Минут через десять после мусорки к другому дому протарахтел замызганный катер, груженный мешками, досками, ящиками. Долго приноравливался боком к узкому дощатому причалу, наконец примостился, и паренек в таком же прорезиненном, блестящем от дождя плаще, подняв на закорки тяжелый мешок, ступил на доску, перекинутую с борта катера на причал, и, напрягшись, балансируя, одним движением ловко забросил мешок в парадное. Все эти несколько секунд она следила за ним, чувствуя страшное физическое напряжение (так молодой акушер тужится вместе с роженицей), потом, сглотнув с облегчением, сказала вслух:

– Молодец. Молодец!

После завтрака, надев поверх тонкого серого свитерка еще один, Машин свитер, она спустилась вниз. Принимая у нее ключи, пожилой, простоватого вида портье сказал вдруг:

– Завтра с утра дежурит ваш приятель.

– Мой приятель? – холодно переспросила она, хотя сразу поняла, кого он имел в виду. И рассердилась. Уж не подмигнул ли он? Нет, не посмел.

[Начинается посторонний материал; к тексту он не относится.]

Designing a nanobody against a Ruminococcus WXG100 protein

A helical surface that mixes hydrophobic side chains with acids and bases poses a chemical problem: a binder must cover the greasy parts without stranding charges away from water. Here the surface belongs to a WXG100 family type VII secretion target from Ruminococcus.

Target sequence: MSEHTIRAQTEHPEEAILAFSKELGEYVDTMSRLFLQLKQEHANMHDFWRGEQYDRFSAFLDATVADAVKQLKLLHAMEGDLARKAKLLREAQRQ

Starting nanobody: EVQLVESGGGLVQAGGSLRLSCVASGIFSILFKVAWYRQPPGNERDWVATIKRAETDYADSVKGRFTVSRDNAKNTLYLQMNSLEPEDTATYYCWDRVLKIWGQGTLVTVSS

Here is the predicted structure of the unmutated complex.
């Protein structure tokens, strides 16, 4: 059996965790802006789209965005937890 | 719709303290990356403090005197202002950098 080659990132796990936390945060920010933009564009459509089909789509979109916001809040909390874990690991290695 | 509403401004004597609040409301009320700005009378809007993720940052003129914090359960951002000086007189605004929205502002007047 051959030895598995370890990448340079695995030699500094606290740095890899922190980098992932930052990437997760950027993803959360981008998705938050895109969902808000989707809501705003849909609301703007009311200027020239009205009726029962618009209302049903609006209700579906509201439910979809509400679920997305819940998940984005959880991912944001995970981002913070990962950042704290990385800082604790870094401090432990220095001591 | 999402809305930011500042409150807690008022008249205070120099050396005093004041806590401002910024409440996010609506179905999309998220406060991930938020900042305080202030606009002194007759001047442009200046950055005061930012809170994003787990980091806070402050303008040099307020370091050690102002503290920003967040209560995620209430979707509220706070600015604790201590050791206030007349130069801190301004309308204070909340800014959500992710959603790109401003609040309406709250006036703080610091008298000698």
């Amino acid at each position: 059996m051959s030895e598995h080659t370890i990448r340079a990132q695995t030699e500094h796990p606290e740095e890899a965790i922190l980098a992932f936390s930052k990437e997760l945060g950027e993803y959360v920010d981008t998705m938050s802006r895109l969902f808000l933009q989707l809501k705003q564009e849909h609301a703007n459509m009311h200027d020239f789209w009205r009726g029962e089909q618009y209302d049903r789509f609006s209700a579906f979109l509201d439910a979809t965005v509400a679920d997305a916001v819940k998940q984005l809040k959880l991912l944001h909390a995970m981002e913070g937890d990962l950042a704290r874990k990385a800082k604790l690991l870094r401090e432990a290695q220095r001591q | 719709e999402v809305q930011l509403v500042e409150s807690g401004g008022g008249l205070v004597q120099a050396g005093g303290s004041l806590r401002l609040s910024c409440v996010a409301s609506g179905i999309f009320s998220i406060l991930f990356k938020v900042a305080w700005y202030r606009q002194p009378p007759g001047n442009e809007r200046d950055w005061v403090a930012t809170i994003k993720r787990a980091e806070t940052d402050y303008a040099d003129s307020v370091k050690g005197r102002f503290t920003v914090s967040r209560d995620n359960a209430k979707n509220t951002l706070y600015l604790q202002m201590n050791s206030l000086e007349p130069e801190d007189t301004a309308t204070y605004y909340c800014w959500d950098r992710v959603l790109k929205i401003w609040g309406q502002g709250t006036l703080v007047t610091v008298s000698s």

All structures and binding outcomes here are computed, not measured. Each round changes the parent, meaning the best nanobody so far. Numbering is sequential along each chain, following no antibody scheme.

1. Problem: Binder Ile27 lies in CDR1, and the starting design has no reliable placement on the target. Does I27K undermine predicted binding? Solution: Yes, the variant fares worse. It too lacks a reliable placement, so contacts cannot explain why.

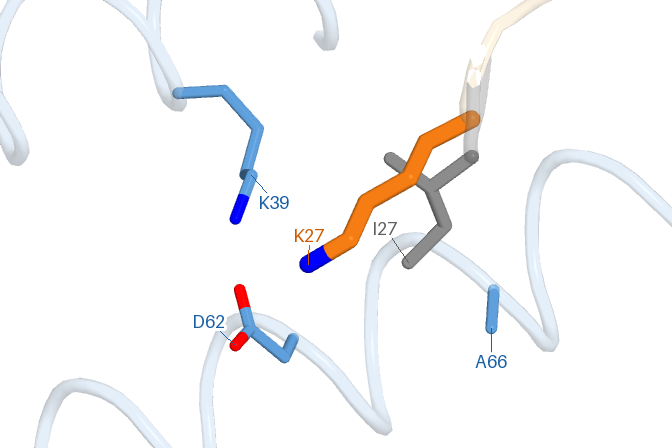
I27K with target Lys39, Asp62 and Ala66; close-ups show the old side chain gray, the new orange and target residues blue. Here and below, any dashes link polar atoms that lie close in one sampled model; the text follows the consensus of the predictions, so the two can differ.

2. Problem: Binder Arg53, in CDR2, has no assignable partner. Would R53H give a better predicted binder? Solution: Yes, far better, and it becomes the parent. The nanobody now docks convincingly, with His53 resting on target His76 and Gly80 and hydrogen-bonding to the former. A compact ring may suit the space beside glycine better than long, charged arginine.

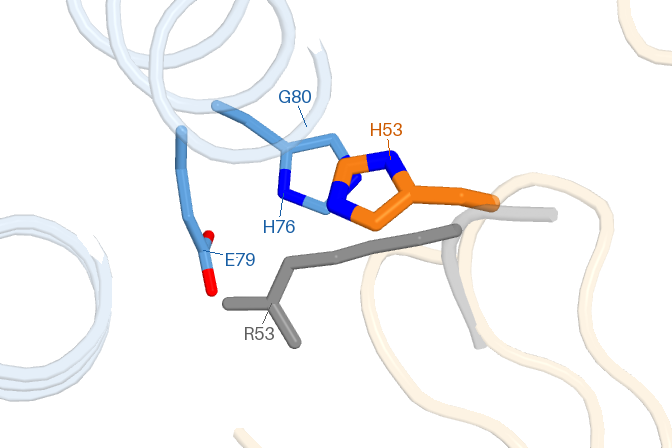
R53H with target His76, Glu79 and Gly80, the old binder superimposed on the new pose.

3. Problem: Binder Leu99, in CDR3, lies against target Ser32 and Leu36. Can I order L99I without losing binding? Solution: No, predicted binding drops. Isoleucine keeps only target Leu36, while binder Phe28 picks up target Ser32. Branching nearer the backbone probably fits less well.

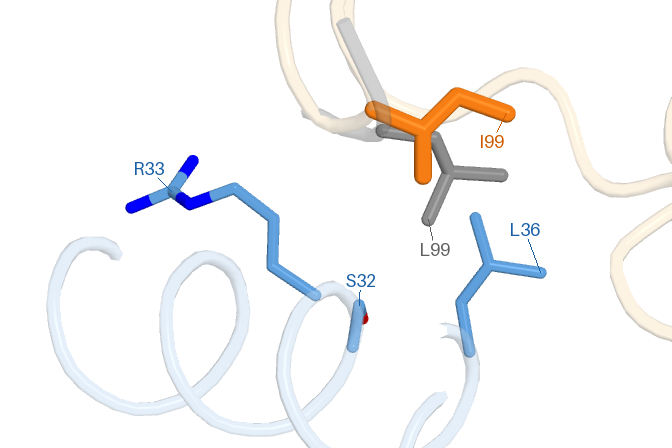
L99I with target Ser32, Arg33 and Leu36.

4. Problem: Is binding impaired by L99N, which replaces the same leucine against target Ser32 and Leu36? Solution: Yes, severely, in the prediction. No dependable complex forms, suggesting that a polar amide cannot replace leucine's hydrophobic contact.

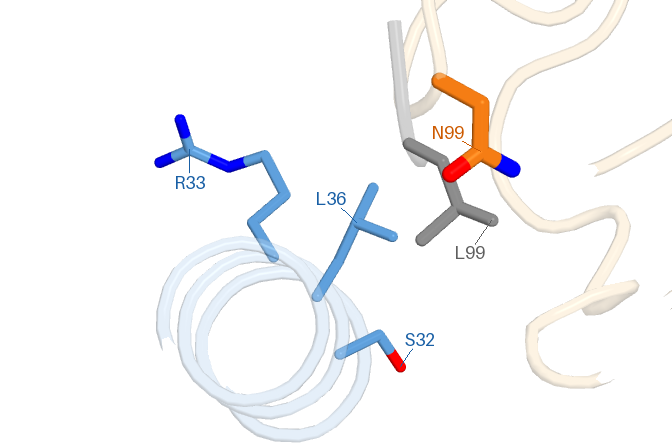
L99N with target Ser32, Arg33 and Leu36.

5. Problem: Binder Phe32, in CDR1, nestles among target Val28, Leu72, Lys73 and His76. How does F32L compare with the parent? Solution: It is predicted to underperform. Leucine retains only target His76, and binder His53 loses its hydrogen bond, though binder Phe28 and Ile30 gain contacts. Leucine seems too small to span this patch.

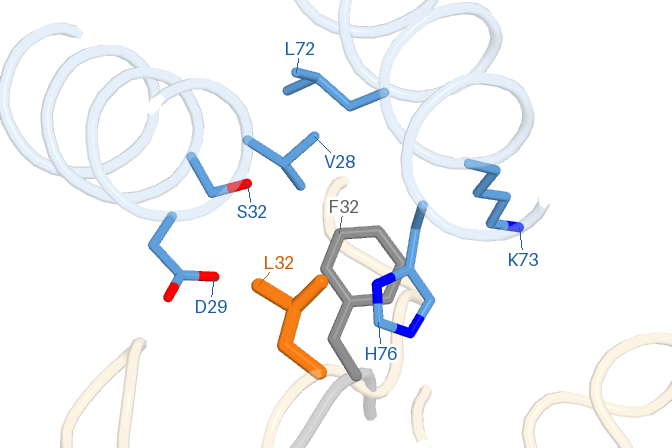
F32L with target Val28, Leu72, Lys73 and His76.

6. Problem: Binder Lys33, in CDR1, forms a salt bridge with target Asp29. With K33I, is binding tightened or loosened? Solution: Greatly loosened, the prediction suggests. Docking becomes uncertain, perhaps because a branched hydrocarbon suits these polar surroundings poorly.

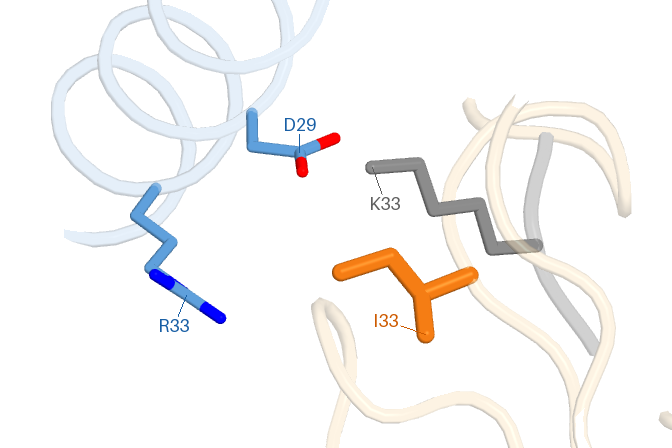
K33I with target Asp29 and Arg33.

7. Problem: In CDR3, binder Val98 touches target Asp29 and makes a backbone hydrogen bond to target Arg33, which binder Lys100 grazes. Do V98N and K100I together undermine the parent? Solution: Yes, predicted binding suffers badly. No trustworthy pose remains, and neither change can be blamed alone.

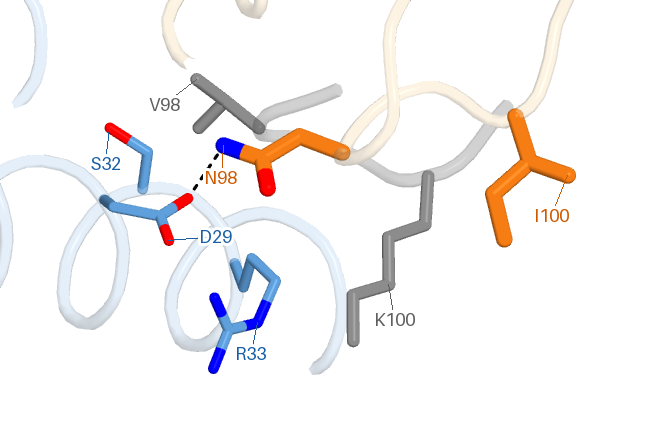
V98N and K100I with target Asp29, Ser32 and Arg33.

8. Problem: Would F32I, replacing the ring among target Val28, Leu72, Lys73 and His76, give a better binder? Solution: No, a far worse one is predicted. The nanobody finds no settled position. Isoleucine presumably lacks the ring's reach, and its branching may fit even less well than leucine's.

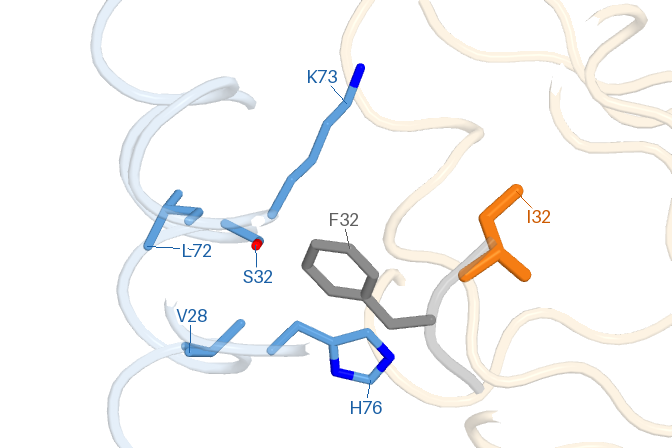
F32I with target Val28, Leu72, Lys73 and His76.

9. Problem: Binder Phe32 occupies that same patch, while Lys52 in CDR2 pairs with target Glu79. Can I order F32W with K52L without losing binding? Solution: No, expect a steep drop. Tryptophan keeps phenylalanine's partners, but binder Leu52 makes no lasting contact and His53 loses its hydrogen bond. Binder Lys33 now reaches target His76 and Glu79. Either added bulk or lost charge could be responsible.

– Простите, синьора, мне показалось, что вы с Антонио давно знакомы…

– Вам показалось, – сухо отозвалась она. Набросила капюшон куртки, толкнула стеклянную дверь и вышла в дождь. Рассердилась на самом деле на себя. Если б не его неожиданная фраза, она сама спросила бы, когда дежурит этот милый мальчик, так похожий на Антошу.

Через Бумажные ворота Дворца дожей она вошла в арочную галерею двора. Там построилась рота карабинеров. Рыжий дюжий капитан с обнаженной шпагой выкрикивал команды, и все не очень дружно поворачивались то вправо, то влево. Трубач в штатском, в застиранном свитерке, очень точно, нежно и сильно выпевал длинные музыкальные фразы.

Она поднялась наверх и часа два бездумно бродила по ошеломляюще огромным роскошным залам, подходя к окнам, подолгу глядя на укутанную туманом лагуну.

На набережной еще не выключили фонари, их свечение в утреннем сыром тумане образовывало магические круги, нежнейшую субстанцию, видимое воплощение бесконечной печали…

На огромных старинных картах XVI века в Зале Щита она, конечно, искала свою страну. И нашла, и поразилась: очень точно указаны были границы владений колен, обозначены имена – Иегуда, Менаше, Дан, Реувен, Иссахар… А вся страна называлась… Палестина.